■ ACTION ITEM: List, from the lines below, each one with "described" in it.
===== DATASET CONTENT
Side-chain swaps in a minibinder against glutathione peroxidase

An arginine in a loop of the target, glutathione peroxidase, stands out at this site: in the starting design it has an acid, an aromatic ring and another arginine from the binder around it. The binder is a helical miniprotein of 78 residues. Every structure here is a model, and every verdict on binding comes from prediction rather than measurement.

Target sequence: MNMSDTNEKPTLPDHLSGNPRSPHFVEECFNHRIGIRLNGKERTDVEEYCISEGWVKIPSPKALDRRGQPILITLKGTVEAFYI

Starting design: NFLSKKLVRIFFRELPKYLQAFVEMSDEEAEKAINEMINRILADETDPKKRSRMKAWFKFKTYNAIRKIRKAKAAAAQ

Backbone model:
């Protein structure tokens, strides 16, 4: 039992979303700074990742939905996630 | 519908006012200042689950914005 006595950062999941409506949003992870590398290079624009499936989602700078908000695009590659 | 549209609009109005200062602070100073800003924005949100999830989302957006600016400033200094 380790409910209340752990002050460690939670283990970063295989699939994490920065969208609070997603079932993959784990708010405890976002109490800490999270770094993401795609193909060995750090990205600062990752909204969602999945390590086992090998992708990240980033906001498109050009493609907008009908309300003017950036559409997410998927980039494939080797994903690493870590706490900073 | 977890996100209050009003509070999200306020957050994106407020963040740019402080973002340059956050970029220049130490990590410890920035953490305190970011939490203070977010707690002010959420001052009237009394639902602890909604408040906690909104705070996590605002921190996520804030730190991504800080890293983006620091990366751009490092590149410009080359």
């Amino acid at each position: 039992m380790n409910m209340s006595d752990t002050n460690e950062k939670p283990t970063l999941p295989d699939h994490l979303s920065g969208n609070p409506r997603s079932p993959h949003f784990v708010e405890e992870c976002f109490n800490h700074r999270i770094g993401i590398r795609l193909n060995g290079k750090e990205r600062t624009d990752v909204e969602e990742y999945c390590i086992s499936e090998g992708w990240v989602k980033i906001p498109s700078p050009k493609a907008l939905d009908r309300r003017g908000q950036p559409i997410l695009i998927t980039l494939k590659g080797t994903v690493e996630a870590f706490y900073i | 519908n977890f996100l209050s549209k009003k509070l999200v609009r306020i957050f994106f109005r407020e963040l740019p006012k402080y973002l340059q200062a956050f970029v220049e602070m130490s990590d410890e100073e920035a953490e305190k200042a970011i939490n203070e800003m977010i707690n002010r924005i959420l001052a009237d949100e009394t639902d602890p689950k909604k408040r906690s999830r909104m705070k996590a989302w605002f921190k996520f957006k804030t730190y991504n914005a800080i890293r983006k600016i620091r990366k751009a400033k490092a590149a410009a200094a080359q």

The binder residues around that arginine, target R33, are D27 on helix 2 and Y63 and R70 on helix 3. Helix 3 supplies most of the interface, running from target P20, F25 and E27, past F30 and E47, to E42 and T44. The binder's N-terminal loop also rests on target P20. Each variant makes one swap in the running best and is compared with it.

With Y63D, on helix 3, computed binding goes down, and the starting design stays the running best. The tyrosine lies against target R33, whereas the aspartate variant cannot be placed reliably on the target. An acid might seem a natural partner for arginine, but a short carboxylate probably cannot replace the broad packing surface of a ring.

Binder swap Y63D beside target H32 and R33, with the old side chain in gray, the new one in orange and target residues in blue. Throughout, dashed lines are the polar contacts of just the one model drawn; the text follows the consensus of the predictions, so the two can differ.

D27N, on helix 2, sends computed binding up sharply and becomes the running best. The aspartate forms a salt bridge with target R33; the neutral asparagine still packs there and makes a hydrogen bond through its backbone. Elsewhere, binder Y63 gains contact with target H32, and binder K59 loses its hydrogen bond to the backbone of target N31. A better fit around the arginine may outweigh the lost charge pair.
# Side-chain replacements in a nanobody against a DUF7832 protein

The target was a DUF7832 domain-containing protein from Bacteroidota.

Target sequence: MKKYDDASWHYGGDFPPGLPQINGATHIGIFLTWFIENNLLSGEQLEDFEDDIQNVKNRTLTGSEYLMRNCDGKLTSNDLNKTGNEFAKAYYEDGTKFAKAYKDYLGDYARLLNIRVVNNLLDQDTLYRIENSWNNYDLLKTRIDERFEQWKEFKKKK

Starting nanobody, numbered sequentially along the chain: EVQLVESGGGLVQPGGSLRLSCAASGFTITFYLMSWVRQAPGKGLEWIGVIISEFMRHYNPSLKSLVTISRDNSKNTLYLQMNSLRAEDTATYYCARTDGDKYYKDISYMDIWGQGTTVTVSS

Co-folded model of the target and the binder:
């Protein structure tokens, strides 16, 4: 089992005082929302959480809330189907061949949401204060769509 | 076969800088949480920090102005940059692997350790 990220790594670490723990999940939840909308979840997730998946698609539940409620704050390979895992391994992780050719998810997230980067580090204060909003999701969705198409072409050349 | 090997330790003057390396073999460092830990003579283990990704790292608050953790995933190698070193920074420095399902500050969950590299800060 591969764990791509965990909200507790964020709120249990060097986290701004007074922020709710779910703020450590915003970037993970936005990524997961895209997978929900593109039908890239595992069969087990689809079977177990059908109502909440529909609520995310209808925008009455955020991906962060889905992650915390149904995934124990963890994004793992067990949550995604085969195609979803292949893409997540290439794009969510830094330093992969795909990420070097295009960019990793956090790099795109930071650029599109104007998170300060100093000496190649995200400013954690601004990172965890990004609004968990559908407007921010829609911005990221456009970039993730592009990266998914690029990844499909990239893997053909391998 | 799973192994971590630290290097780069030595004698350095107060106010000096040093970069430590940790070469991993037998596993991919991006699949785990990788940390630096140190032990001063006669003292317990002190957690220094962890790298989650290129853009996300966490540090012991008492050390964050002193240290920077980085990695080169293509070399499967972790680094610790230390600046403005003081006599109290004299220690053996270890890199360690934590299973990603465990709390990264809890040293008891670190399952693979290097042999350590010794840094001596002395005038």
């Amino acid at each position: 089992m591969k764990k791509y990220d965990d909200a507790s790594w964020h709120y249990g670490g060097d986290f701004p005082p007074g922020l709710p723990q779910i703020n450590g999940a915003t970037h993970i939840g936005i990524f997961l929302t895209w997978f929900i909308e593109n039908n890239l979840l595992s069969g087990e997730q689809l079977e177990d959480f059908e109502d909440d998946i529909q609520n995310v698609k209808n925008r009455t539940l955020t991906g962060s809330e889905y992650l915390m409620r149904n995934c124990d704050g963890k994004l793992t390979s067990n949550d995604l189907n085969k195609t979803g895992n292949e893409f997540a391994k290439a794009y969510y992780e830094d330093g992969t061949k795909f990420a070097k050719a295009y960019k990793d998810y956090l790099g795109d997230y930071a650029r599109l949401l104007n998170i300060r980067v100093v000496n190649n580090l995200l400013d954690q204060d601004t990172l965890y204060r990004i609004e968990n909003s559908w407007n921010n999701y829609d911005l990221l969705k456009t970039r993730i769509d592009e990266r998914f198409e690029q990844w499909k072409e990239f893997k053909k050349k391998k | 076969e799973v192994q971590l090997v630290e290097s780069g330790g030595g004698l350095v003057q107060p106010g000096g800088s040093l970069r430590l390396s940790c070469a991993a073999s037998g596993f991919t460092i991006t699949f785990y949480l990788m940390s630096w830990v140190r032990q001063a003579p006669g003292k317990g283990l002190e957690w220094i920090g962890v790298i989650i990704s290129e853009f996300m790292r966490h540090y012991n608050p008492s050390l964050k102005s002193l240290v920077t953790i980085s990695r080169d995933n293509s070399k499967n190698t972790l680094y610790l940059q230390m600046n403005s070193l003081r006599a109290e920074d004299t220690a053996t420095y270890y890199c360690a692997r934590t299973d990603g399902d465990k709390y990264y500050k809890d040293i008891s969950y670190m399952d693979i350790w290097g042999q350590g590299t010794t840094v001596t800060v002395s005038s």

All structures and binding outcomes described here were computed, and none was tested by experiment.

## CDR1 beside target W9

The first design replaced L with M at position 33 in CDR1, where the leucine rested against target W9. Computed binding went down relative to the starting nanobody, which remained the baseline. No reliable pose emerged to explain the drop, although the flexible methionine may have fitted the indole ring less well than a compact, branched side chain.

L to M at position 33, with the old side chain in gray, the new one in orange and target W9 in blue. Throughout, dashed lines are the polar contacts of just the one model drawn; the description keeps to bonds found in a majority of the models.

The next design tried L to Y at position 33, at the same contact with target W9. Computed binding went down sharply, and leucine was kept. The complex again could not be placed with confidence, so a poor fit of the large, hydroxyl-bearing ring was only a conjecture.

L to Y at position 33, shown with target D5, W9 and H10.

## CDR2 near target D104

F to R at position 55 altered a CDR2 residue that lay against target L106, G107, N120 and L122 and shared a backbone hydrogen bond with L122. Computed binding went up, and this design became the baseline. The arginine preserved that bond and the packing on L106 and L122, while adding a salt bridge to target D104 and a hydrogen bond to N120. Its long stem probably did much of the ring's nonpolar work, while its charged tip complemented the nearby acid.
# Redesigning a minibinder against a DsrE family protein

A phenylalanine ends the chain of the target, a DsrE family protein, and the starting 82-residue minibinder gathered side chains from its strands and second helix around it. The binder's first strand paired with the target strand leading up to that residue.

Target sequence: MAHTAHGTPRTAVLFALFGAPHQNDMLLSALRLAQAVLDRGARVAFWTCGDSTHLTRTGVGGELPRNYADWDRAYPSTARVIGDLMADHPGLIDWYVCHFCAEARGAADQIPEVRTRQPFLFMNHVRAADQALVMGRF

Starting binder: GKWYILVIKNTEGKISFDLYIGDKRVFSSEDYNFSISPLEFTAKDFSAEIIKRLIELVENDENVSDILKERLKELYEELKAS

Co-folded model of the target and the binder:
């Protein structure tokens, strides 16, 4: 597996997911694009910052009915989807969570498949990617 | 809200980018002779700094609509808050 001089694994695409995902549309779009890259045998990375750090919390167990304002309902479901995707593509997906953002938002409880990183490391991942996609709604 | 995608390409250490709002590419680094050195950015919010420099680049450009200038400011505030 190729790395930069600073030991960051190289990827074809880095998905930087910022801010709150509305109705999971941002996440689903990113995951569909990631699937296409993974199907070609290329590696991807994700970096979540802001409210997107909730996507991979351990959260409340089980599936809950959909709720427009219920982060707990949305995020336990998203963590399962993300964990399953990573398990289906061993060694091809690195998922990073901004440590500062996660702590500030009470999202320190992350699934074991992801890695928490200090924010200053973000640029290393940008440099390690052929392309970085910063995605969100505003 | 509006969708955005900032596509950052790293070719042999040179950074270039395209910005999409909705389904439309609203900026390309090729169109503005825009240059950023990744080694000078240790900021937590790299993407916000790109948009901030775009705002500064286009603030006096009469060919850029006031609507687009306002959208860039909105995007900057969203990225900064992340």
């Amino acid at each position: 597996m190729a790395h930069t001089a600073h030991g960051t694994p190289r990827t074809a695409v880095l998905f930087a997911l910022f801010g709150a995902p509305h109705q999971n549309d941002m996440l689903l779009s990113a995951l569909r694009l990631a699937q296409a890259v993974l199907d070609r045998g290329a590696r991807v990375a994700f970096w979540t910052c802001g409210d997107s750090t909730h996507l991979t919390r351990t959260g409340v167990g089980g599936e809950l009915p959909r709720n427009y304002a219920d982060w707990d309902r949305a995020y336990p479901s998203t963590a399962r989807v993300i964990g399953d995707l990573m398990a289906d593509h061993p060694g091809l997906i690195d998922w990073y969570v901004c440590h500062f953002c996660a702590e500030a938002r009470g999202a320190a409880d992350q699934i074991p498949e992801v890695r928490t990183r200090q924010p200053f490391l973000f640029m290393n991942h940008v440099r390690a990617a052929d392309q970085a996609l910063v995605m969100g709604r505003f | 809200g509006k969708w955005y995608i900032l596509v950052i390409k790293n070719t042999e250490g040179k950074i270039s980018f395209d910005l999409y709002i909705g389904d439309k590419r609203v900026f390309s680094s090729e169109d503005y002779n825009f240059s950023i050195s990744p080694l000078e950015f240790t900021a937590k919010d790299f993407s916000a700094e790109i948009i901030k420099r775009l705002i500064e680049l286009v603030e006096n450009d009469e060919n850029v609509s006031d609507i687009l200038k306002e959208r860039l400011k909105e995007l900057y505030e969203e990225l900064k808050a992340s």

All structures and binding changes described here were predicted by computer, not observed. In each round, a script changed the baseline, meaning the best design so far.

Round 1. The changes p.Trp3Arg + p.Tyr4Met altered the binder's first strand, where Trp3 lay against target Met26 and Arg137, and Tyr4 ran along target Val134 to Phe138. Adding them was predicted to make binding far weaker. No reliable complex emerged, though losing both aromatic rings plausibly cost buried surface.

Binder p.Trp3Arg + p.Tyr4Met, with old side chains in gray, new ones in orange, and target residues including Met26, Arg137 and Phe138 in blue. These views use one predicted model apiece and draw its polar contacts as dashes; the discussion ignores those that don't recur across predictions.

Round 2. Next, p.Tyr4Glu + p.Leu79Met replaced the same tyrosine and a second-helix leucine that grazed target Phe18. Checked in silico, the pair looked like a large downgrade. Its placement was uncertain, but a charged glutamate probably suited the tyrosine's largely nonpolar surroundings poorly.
==========
■ TASK ANSWER:
All structures and binding outcomes described here were computed, and none was tested by experiment.
All structures and binding changes described here were predicted by computer, not observed. In each round, a script changed the baseline, meaning the best design so far.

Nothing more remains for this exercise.